Read the records below and copy each line that contains "partner".

▼

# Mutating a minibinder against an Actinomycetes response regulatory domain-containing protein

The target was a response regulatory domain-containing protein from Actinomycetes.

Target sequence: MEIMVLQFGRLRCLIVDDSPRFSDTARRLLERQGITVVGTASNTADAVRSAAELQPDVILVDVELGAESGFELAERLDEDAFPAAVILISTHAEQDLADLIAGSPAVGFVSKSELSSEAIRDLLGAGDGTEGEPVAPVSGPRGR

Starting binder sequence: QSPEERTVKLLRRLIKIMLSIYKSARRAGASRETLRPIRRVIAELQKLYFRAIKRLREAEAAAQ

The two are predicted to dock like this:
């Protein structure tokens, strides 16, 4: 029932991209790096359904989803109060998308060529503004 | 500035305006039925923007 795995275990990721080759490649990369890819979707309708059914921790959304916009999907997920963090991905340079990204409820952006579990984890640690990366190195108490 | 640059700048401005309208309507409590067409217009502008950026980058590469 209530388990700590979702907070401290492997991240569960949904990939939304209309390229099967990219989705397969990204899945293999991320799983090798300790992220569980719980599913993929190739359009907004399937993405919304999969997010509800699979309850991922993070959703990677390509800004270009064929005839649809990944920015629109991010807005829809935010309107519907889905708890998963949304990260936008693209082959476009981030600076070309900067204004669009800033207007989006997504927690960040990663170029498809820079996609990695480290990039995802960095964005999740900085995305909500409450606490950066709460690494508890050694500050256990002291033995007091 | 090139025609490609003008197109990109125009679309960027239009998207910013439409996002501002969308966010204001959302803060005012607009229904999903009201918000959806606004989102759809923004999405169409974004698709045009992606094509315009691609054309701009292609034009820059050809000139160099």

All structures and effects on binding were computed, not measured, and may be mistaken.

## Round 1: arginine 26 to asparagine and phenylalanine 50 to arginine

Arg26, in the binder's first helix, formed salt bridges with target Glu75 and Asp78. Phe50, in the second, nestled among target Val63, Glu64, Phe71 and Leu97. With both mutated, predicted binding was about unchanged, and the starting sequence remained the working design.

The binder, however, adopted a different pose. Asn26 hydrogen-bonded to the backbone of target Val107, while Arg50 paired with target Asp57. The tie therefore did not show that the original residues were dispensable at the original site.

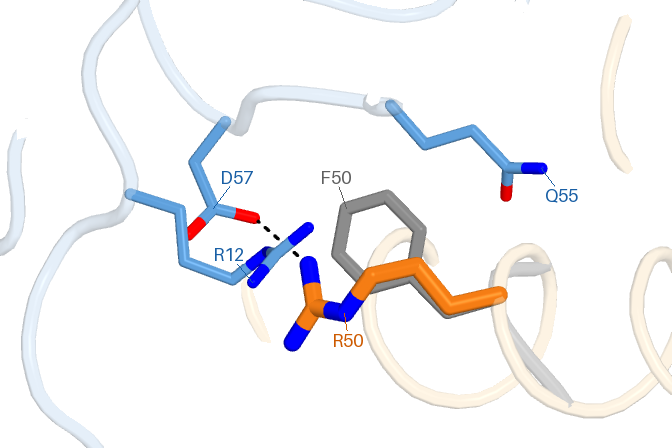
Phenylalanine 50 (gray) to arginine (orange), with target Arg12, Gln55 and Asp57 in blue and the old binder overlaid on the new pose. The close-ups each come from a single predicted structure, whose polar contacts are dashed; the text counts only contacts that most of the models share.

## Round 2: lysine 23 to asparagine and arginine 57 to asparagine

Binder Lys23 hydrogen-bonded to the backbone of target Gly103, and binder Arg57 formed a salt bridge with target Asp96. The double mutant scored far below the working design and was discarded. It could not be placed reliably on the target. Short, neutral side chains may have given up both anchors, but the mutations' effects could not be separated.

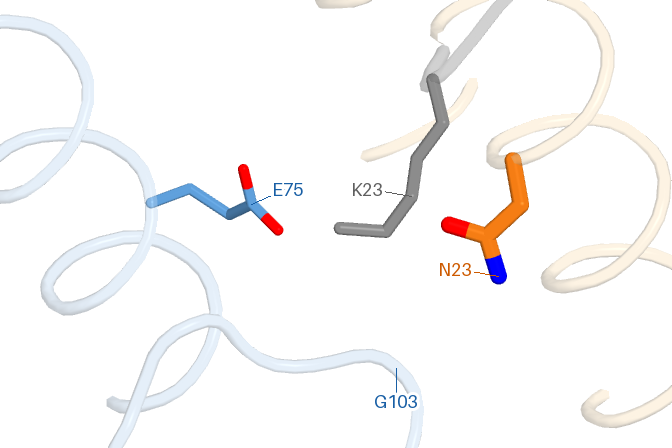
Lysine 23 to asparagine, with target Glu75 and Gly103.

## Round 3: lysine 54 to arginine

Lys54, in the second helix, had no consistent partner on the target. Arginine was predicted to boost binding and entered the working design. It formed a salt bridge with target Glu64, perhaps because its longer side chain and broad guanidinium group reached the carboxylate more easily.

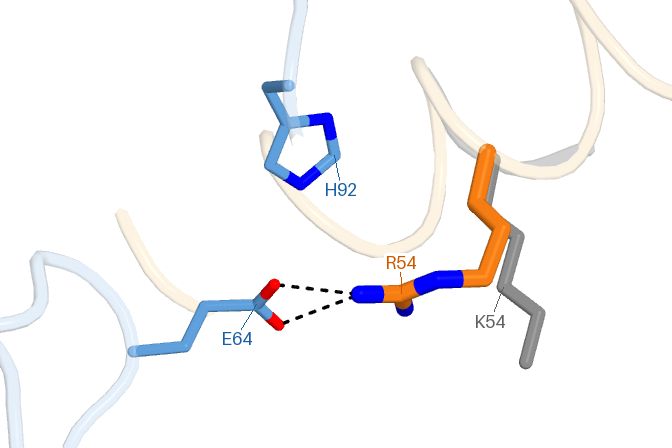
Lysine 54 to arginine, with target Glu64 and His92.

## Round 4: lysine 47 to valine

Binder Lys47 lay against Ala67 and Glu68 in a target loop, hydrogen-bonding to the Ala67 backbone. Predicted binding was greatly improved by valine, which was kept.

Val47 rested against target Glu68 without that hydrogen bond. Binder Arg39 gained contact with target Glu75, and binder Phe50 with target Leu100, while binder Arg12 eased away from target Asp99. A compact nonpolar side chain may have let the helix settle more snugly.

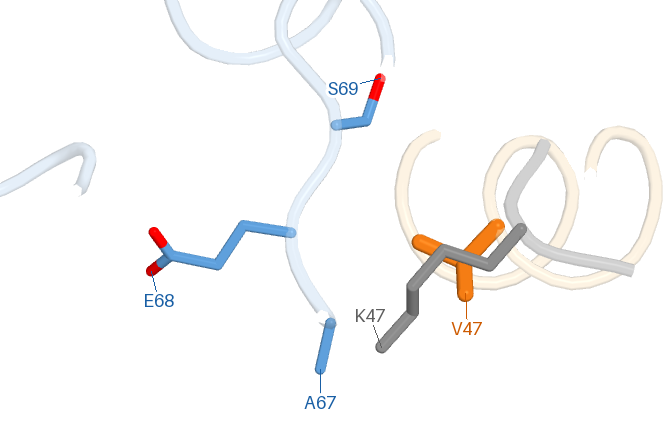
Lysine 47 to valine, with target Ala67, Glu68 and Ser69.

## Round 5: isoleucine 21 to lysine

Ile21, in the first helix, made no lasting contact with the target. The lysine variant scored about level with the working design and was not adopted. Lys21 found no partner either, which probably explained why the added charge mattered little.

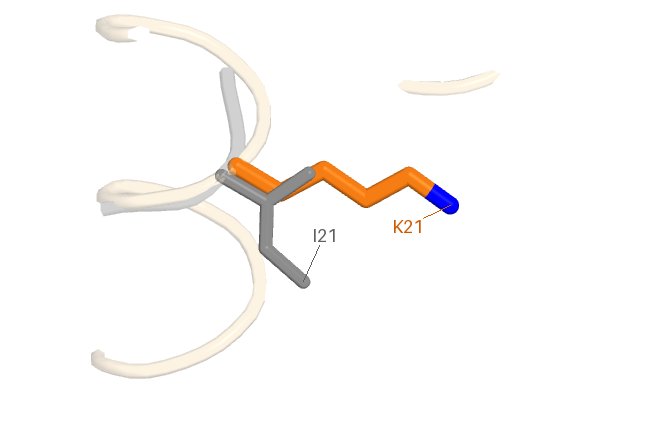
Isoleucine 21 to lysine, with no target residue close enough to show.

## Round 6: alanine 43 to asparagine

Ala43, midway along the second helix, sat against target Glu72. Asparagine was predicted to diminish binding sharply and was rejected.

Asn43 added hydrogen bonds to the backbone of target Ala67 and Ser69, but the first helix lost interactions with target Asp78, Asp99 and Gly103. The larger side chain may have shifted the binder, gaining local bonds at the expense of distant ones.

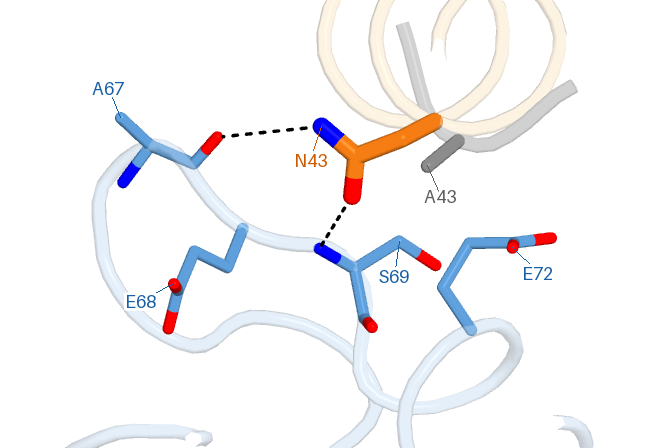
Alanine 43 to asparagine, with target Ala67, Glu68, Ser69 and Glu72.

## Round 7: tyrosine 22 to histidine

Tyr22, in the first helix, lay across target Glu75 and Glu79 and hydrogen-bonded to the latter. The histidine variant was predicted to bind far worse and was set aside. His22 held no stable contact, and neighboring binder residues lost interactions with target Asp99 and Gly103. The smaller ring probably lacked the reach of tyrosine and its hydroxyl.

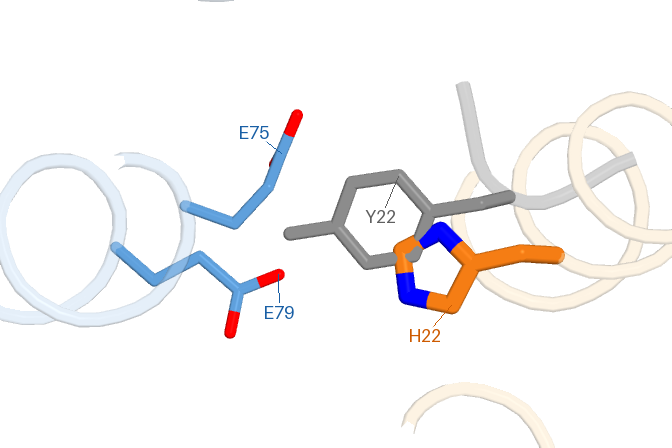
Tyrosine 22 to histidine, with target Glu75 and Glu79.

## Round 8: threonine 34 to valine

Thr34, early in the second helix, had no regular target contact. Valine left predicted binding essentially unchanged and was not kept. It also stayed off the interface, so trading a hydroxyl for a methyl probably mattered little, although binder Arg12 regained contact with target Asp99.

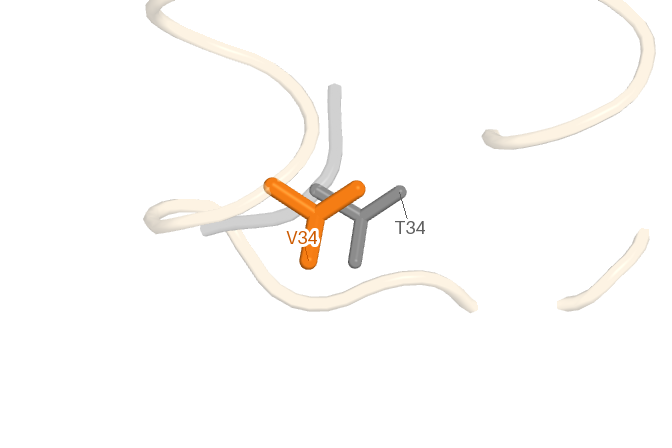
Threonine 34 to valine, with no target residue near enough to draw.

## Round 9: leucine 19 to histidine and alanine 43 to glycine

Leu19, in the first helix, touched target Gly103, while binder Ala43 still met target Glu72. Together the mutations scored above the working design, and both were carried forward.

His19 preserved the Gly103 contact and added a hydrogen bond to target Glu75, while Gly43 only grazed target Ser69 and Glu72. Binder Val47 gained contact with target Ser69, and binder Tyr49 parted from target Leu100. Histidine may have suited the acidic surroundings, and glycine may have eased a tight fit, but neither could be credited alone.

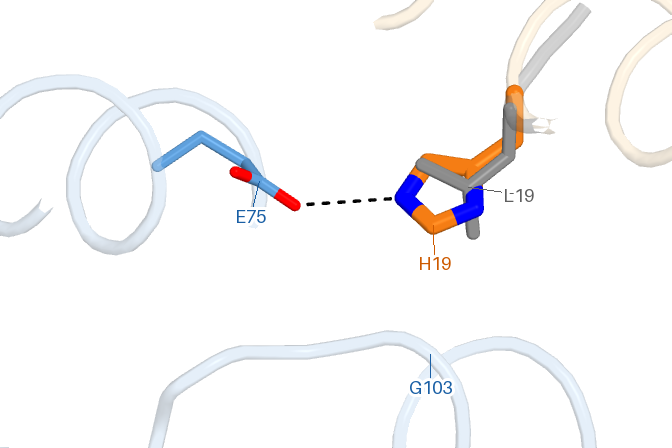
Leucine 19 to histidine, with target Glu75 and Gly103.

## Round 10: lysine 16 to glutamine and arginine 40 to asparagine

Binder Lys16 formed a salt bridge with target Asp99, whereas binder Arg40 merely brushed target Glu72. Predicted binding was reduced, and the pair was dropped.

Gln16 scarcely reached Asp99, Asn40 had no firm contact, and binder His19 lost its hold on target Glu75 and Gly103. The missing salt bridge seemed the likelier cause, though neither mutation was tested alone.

▲

SOLUTION FOR THIS EXERCISE »
Lys54, in the second helix, had no consistent partner on the target. Arginine was predicted to boost binding and entered the working design. It formed a salt bridge with target Glu64, perhaps because its longer side chain and broad guanidinium group reached the carboxylate more easily.
Ile21, in the first helix, made no lasting contact with the target. The lysine variant scored about level with the working design and was not adopted. Lys21 found no partner either, which probably explained why the added charge mattered little.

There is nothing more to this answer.